Problem =
Look through the data that follows and say how many of its lines contain "beside", giving the number only.

<<<<

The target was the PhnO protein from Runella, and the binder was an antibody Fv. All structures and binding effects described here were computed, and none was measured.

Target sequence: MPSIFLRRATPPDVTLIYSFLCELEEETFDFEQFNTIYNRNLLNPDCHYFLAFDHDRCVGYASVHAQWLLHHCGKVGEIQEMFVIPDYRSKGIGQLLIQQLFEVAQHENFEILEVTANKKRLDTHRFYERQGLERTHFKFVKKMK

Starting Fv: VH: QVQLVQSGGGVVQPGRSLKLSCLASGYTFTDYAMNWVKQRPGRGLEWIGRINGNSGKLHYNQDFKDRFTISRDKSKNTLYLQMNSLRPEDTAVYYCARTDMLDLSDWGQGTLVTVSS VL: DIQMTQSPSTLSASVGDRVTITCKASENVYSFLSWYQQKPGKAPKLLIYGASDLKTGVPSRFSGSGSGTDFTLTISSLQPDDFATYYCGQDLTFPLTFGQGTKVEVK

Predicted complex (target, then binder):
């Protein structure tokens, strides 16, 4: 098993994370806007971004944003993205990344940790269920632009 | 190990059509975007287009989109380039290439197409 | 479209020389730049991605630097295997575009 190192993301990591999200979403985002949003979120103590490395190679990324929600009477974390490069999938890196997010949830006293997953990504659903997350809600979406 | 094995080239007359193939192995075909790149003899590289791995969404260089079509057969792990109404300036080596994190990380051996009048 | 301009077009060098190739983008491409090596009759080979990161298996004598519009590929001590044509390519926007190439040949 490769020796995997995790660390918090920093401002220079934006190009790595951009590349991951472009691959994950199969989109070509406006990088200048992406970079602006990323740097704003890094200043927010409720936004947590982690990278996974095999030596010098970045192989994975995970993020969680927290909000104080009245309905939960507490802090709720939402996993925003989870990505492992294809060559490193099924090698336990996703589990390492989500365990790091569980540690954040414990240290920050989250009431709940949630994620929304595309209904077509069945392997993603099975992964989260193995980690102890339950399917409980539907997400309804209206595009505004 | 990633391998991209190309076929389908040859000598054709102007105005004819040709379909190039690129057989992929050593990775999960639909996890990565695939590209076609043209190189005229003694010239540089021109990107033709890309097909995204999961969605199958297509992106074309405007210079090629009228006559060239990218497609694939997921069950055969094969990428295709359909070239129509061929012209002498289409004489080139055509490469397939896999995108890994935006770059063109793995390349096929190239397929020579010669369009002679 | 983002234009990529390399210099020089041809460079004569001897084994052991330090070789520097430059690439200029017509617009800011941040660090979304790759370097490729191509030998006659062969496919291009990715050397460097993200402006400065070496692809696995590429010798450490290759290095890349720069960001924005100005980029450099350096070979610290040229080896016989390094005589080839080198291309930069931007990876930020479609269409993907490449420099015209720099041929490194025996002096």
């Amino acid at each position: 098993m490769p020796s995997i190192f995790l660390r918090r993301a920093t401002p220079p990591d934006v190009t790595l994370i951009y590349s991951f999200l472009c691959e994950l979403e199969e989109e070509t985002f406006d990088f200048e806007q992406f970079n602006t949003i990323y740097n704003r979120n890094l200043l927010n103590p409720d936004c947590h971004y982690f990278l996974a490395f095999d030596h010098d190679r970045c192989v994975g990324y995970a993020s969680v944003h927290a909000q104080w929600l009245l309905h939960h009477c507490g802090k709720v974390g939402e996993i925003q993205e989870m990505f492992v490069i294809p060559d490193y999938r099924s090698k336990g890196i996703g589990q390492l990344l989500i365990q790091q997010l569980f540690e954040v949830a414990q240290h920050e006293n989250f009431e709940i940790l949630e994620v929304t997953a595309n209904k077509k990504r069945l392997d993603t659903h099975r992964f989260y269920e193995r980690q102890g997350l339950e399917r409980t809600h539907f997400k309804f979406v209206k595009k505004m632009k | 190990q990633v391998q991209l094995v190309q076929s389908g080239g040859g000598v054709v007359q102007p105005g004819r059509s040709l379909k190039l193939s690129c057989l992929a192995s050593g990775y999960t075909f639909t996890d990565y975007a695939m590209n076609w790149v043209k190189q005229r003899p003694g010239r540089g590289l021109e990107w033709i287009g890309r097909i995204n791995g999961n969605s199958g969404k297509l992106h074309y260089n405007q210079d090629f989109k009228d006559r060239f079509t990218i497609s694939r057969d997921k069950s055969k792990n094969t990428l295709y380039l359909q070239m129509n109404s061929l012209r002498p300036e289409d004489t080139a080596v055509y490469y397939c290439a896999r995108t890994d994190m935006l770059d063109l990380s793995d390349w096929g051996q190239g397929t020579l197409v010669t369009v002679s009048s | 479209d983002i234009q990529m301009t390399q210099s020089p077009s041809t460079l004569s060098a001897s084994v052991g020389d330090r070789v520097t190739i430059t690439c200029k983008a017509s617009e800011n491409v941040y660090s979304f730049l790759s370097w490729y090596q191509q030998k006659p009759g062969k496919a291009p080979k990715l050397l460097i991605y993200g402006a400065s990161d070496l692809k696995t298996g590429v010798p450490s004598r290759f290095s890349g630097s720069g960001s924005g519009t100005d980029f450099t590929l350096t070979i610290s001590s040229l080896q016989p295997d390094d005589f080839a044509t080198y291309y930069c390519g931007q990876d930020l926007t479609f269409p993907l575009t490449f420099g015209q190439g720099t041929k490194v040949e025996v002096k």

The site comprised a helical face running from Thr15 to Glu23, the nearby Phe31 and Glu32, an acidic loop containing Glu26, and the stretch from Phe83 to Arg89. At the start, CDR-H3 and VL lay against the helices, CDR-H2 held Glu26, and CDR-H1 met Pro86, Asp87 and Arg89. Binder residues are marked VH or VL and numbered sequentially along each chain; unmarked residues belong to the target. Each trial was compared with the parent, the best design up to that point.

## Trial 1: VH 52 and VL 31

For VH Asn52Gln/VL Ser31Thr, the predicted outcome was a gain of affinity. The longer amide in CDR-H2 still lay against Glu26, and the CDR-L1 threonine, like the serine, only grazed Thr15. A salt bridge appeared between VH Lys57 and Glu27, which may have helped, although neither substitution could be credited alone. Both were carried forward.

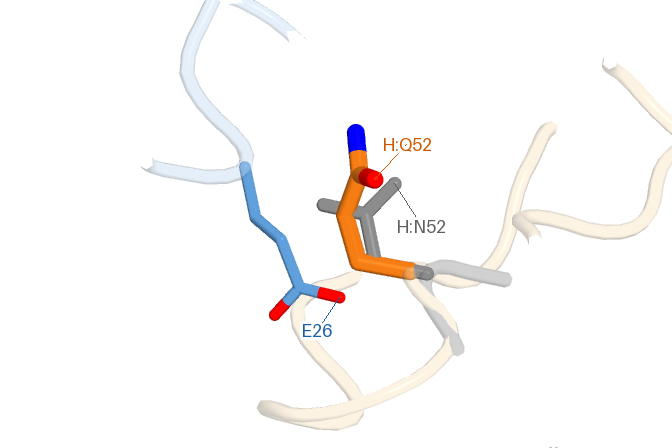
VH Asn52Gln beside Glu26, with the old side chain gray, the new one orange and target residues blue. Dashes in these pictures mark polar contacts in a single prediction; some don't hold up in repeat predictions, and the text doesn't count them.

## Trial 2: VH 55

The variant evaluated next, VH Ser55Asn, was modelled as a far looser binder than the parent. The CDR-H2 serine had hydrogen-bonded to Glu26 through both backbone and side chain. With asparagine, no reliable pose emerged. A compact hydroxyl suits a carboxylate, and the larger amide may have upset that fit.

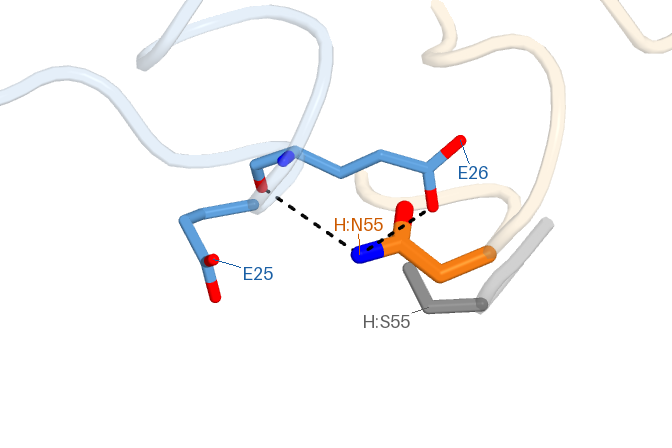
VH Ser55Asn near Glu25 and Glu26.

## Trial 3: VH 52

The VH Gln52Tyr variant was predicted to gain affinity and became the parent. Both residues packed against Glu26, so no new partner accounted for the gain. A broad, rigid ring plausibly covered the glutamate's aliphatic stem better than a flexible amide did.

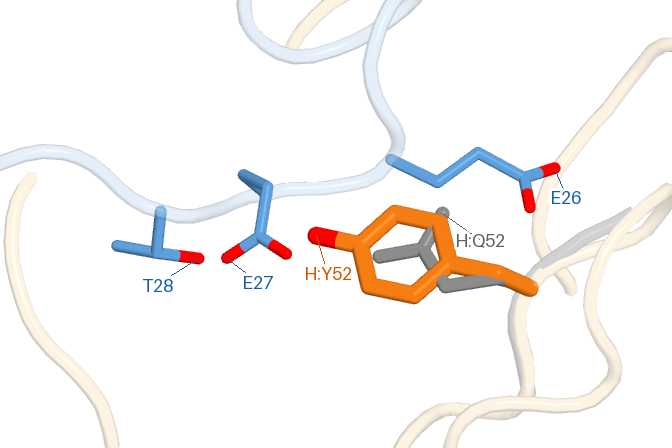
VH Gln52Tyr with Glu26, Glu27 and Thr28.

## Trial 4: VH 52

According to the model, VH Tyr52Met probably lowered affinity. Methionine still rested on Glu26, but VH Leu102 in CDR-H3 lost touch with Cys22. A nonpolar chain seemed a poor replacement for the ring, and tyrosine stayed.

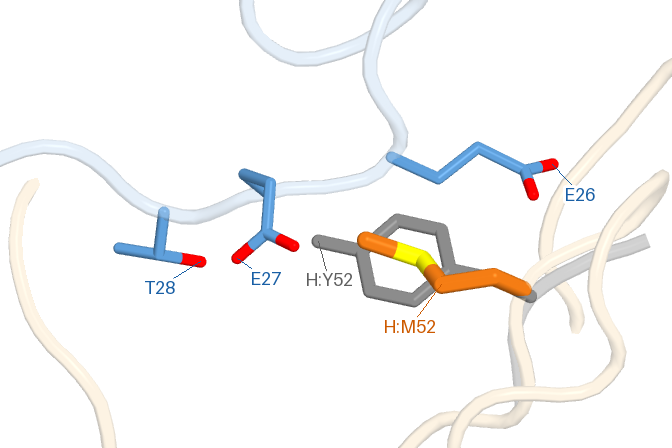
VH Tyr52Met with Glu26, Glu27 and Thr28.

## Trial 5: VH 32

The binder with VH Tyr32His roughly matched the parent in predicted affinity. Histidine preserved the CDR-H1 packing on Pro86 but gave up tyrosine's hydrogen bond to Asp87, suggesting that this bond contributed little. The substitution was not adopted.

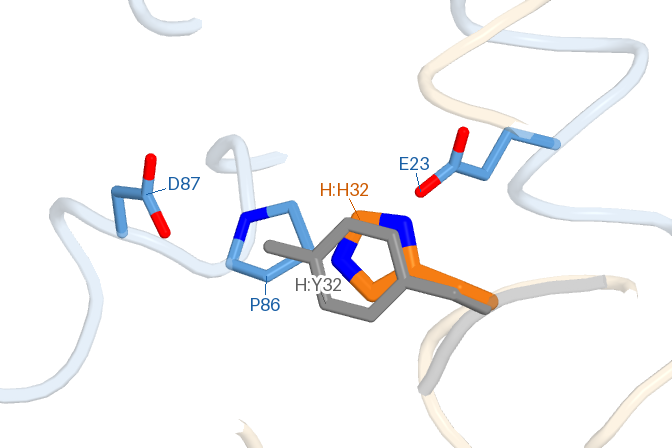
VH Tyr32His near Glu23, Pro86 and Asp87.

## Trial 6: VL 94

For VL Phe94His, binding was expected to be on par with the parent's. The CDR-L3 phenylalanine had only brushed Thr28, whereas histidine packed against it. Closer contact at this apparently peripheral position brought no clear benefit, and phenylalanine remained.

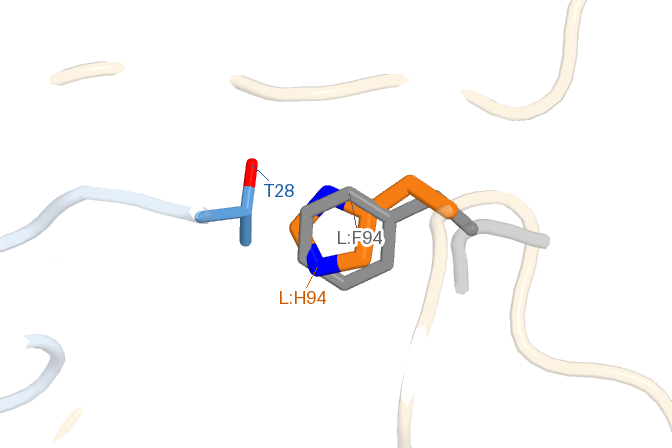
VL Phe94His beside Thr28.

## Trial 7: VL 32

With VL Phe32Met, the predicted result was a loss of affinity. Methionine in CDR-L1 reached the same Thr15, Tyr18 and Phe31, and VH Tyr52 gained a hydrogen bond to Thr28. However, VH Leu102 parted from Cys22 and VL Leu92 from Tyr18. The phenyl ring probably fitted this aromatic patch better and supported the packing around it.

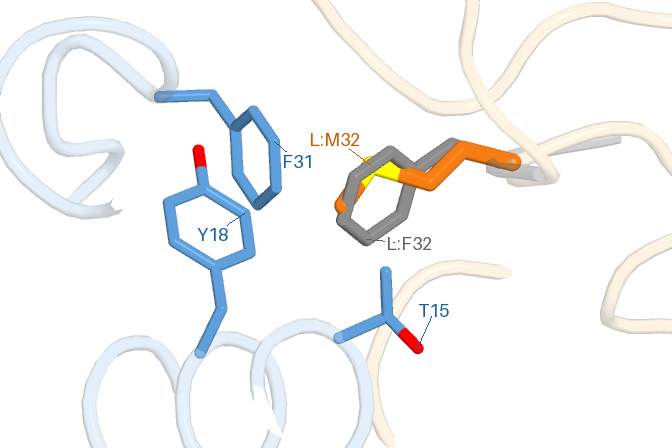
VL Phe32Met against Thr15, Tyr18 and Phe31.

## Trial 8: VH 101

>>>>

Reply =
2